◆ What to work on ◆
For the entries that follow, state how many lines include the word "single", giving the number and nothing else.

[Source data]
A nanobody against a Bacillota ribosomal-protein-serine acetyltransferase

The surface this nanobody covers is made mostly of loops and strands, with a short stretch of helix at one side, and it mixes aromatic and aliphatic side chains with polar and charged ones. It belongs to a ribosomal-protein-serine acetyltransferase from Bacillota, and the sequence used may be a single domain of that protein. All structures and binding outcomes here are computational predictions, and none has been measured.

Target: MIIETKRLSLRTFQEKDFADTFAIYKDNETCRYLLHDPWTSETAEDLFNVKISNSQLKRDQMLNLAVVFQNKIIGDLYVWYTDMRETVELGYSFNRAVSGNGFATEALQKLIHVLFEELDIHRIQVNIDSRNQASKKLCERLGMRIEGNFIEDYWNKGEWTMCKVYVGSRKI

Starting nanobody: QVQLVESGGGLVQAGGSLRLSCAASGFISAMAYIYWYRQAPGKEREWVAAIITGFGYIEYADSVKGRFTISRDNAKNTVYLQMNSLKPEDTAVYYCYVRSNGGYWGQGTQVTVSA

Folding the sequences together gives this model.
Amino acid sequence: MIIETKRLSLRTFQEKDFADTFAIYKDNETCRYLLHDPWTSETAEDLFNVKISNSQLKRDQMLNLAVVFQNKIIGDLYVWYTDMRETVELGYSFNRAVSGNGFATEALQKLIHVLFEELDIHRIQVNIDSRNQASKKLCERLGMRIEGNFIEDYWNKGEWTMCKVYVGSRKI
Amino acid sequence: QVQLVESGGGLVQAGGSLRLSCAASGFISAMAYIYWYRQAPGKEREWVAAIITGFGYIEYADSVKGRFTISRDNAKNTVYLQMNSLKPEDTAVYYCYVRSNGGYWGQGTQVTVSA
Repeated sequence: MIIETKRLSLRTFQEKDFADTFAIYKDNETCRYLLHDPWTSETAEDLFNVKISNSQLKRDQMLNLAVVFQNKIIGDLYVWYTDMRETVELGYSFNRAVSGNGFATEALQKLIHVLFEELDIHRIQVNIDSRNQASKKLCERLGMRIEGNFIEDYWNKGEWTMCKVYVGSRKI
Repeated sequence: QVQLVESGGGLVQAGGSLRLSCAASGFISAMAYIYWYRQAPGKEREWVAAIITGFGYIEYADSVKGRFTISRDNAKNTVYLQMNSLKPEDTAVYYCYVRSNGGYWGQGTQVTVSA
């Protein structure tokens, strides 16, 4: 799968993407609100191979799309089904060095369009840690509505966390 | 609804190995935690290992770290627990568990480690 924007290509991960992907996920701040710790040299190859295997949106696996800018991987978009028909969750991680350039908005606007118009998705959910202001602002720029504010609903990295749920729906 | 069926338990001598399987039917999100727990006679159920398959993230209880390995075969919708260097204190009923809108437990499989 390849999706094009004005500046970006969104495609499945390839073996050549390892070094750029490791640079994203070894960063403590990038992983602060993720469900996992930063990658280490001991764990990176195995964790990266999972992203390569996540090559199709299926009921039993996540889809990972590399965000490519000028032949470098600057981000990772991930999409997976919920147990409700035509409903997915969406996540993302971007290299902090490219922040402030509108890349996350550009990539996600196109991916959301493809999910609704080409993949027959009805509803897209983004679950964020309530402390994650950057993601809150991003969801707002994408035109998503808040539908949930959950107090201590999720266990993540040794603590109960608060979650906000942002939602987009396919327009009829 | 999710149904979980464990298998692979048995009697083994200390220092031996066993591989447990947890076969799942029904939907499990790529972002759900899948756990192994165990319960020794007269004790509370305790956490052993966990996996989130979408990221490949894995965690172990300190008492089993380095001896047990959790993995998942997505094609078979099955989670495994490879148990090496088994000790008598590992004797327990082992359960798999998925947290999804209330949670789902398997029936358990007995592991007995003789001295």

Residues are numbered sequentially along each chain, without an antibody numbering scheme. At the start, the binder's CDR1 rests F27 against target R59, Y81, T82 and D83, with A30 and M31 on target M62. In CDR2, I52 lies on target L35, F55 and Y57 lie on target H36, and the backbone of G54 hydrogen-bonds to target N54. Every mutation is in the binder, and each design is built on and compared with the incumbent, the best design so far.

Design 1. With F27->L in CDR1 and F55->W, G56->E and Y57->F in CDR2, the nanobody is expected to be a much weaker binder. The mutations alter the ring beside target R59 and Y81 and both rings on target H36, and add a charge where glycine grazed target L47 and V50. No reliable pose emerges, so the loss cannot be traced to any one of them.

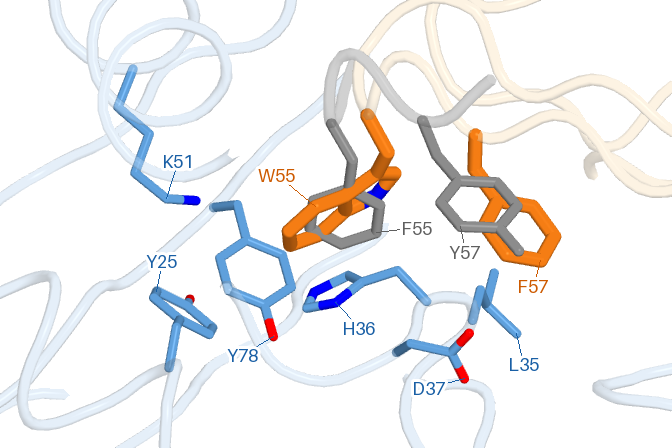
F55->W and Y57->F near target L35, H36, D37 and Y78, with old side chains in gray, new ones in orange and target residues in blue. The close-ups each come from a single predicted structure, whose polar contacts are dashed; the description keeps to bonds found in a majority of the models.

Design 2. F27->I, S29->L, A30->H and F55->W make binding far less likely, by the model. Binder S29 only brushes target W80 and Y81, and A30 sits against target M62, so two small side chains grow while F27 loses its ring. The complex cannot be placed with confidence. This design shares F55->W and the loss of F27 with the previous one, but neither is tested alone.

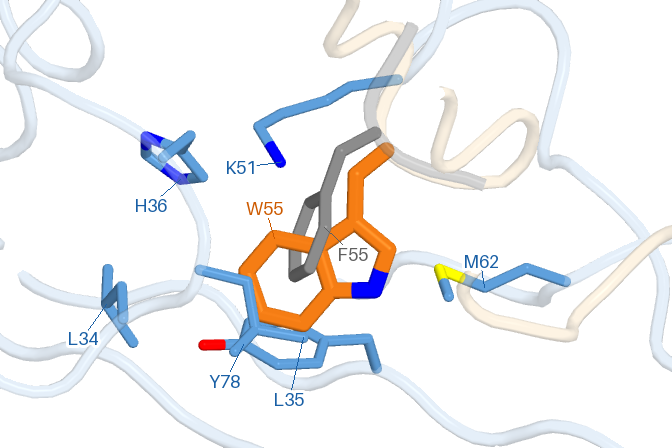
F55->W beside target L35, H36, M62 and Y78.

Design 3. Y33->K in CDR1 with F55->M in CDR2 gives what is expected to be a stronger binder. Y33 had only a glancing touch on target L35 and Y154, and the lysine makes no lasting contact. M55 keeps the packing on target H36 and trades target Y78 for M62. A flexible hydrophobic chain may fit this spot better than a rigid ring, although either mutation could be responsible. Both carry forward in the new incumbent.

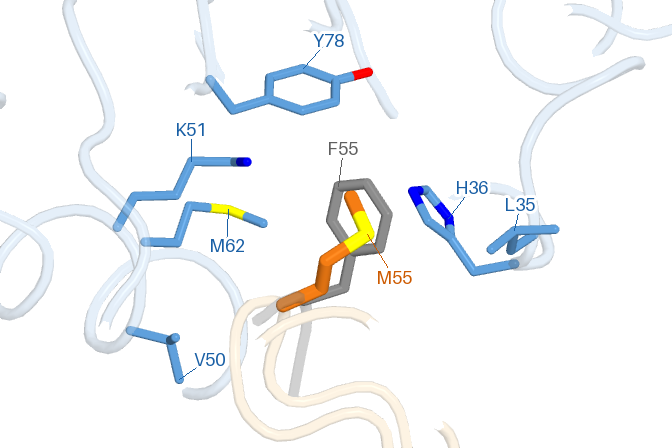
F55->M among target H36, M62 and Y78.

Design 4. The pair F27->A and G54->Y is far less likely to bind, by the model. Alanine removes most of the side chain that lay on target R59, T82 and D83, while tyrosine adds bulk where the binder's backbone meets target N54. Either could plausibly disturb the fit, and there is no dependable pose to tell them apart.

◆ The completed task ◆
2